634 - Induction of iron deficiency and excess in a human retinal microvascular endothelial cell culture model

Publication Number: 634.5510

Kaoru Terai, University of Minnesota Medical School, Minneapolis, MN, United States; Timothy R. Monko, University of Minnesota Medical School, Minneapolis, MN, United States; Thomas Bastian, University of Minnesota Medical School, Minneapolis, MN, United States; Ellen C. Ingolfsland, University of Minnesota Medical School, Maple Grove, MN, United States

Background: Derangements in iron homeostasis are common in preterm infants and may impact the development of retinopathy of prematurity (ROP). Our preliminary data from a post-hoc analysis of the Preterm Erythropoietin Neuroprotection Trial identified decreased odds of ROP stage ≥ 2 in infants with evidence of iron deficiency and increased odds in infants with evidence of iron excess (submitted to PAS 2025). We hypothesize that iron deficiency upregulates and iron excess down regulates angiogenesis through the hypoxia-inducible factor 1α-vascular endothelial growth factor (Vegf) pathway.

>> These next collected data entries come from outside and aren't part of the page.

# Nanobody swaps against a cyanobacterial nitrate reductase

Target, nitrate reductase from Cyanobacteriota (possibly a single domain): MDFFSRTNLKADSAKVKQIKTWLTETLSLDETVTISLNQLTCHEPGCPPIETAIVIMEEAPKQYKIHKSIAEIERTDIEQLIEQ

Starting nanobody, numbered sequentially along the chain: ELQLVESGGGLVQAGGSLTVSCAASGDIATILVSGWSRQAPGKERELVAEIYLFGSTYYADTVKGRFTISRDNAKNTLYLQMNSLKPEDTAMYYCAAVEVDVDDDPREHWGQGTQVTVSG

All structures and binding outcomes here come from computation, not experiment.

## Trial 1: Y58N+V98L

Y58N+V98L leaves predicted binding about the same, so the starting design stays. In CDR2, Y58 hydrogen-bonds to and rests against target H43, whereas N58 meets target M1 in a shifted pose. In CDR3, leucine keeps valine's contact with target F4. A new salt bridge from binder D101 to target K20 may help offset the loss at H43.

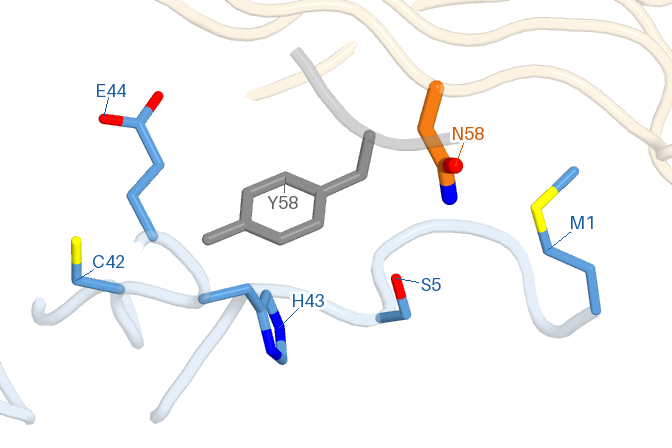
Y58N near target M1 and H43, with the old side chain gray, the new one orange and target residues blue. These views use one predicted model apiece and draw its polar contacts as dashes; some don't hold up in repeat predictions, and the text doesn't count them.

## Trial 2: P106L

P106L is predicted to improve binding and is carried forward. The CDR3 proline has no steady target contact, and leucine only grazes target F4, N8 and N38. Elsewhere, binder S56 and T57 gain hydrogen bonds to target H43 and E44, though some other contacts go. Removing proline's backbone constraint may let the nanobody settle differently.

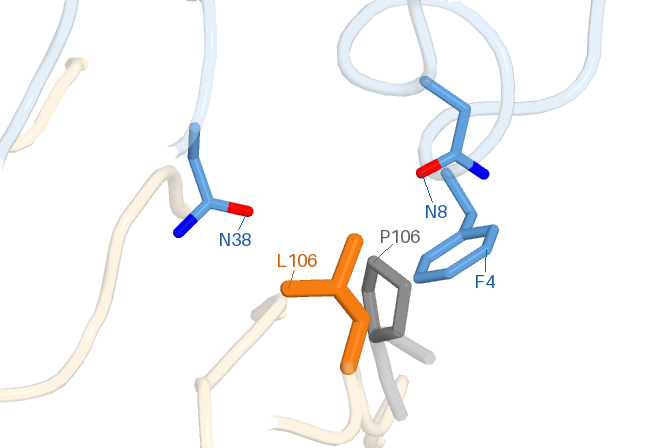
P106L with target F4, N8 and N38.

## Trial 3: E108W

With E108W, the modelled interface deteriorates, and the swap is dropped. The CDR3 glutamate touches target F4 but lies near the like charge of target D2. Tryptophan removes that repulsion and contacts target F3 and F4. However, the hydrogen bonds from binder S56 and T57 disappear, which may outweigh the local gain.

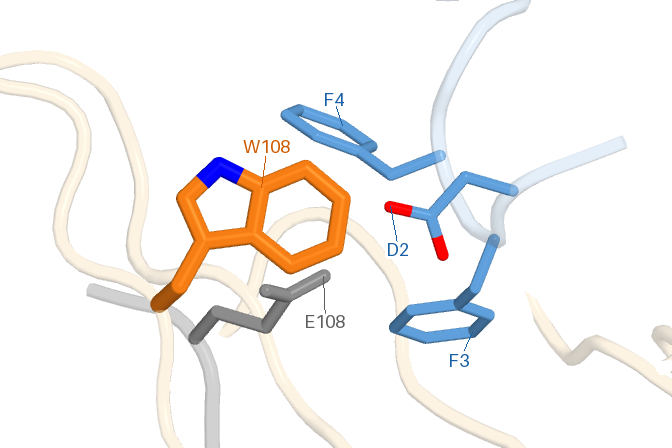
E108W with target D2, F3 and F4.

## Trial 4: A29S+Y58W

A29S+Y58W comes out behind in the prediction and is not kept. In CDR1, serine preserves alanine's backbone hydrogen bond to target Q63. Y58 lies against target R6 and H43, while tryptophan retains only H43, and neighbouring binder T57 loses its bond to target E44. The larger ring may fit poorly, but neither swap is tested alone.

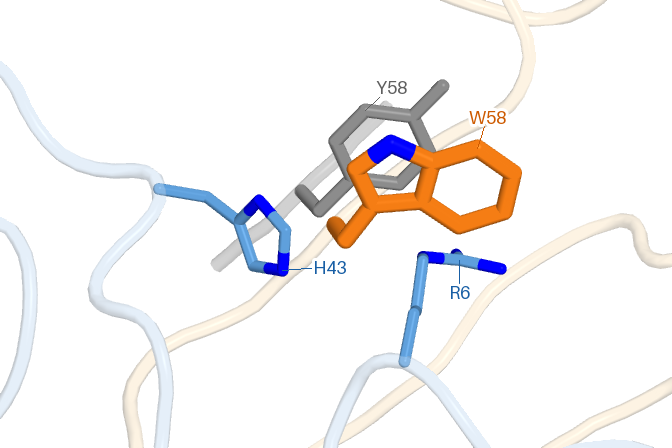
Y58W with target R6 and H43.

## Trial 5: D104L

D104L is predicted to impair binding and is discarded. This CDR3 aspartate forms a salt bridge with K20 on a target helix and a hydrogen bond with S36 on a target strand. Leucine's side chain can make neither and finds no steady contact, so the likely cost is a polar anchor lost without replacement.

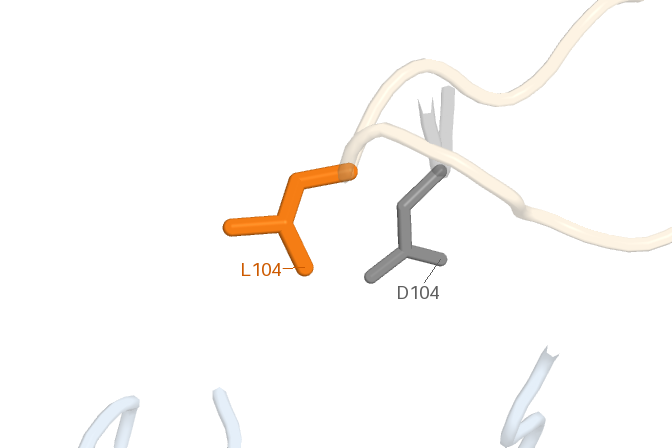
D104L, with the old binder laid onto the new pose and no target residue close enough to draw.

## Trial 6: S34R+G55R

Objective: To develop and optimize a model of iron deficiency (ID) and iron excess (IE) in human retinal microvascular endothelial cells (HRMECs) to study the impact of ID and IE on retinal angiogenesis

Design/Methods: To induce ID and IE, HRMECs were treated with a range of concentrations of deferoxamine (DFO) or ferric ammonium citrate (FAC): 0, 5, 10, 25, 50 and 100 µM, in 0-2% fetal bovine serum (FBS)-supplemented medium for 24, 48 and 72 hours. Iron status was measured by FerroOrange intensity by microplate reader, transferrin receptor (TFRC) mRNA expression and ferritin protein level. Cell count and survival were measured by count of Hoechst and Propidium Iodide (PI) staining. The effect of ID and IE on angiogenesis was measured by VEGFA mRNA expression by qPCR and prolyl hydroxylase domain 2 (PHD2) protein level by western blot from 10 uM DFO-treated, untreated, and 50 uM FAC-treated HRMECs at 24 and 48h.

Results: 10 uM DFO induced 66% ID by FerroOrange intensity, increased TfRc mRNA expression 2-fold at 24h and reduced ferritin protein to undetectable levels (Fig 1). 50 uM FAC induced 33% IE by FerroOrange, decreased Tfrc mRNA expression 4-fold at 24h and 6-fold at 48h, and increased ferritin protein level 9-fold at 24h and 20-fold at 48h (Fig 1). Results were dependent on percent FBS (Fig 1A, 2A, 2D). Both DFO and FAC-treated cells showed minimal cell death until 72h (Fig 2C,F), but DFO impaired cell proliferation while FAC had minimal effect (Fig 2B,E). DFO-treated HRMECs showed 2-fold and 4-fold increased VegfA mRNA expression at 24 and 48h, respectively (Fig 1B). PHD2 protein was decreased 3-fold in the FAC-treated cells at 24h but not 48h (Fig 2D).

Conclusion(s): At 24 and 48h, DFO induced ID and FAC induced IE in HRMECs grown in 1% FBS supplemented media with low rates of cell death. Though DFO appeared to impair cell proliferation, it upregulated VegfA mRNA expression, while FAC reduced PHD2 levels. These findings support our hypothesis that ID promotes but IE impairs angiogenesis via the HIF-1α pathway.

Figure 1
Human retinal microvascular endothelial cells (HRMECs) incubated in 1% fetal bovine serum supplemented growth media with a 10uM DFO or 50 uM FAC. 0, 24, and 48h results of A) FerroOrange intensity, B) mRNA expression of vascular endothelial growth factor-A (Vegfa) and transferrin receptor (TfRc), C-D) protein levels of prolyl hydroxylase domain 2 (PHD2) and ferritin.

Figure 2
Human retinal microvascular endothelial cells (HRMECs) incubated in 2% fetal bovine serum supplemented growth media with a range of concentrations of deferoxamine (DFO) to induce iron deficiency or ferric ammonia citrate (FAC) to induce iron excess. 0, 24, 48, and 72h results of FerroOrange intensity, Hoechst-stained cell count, propidium iodide (PI)-stained cell count of DFO or FAC treated cells, respectively (A-C, D-F).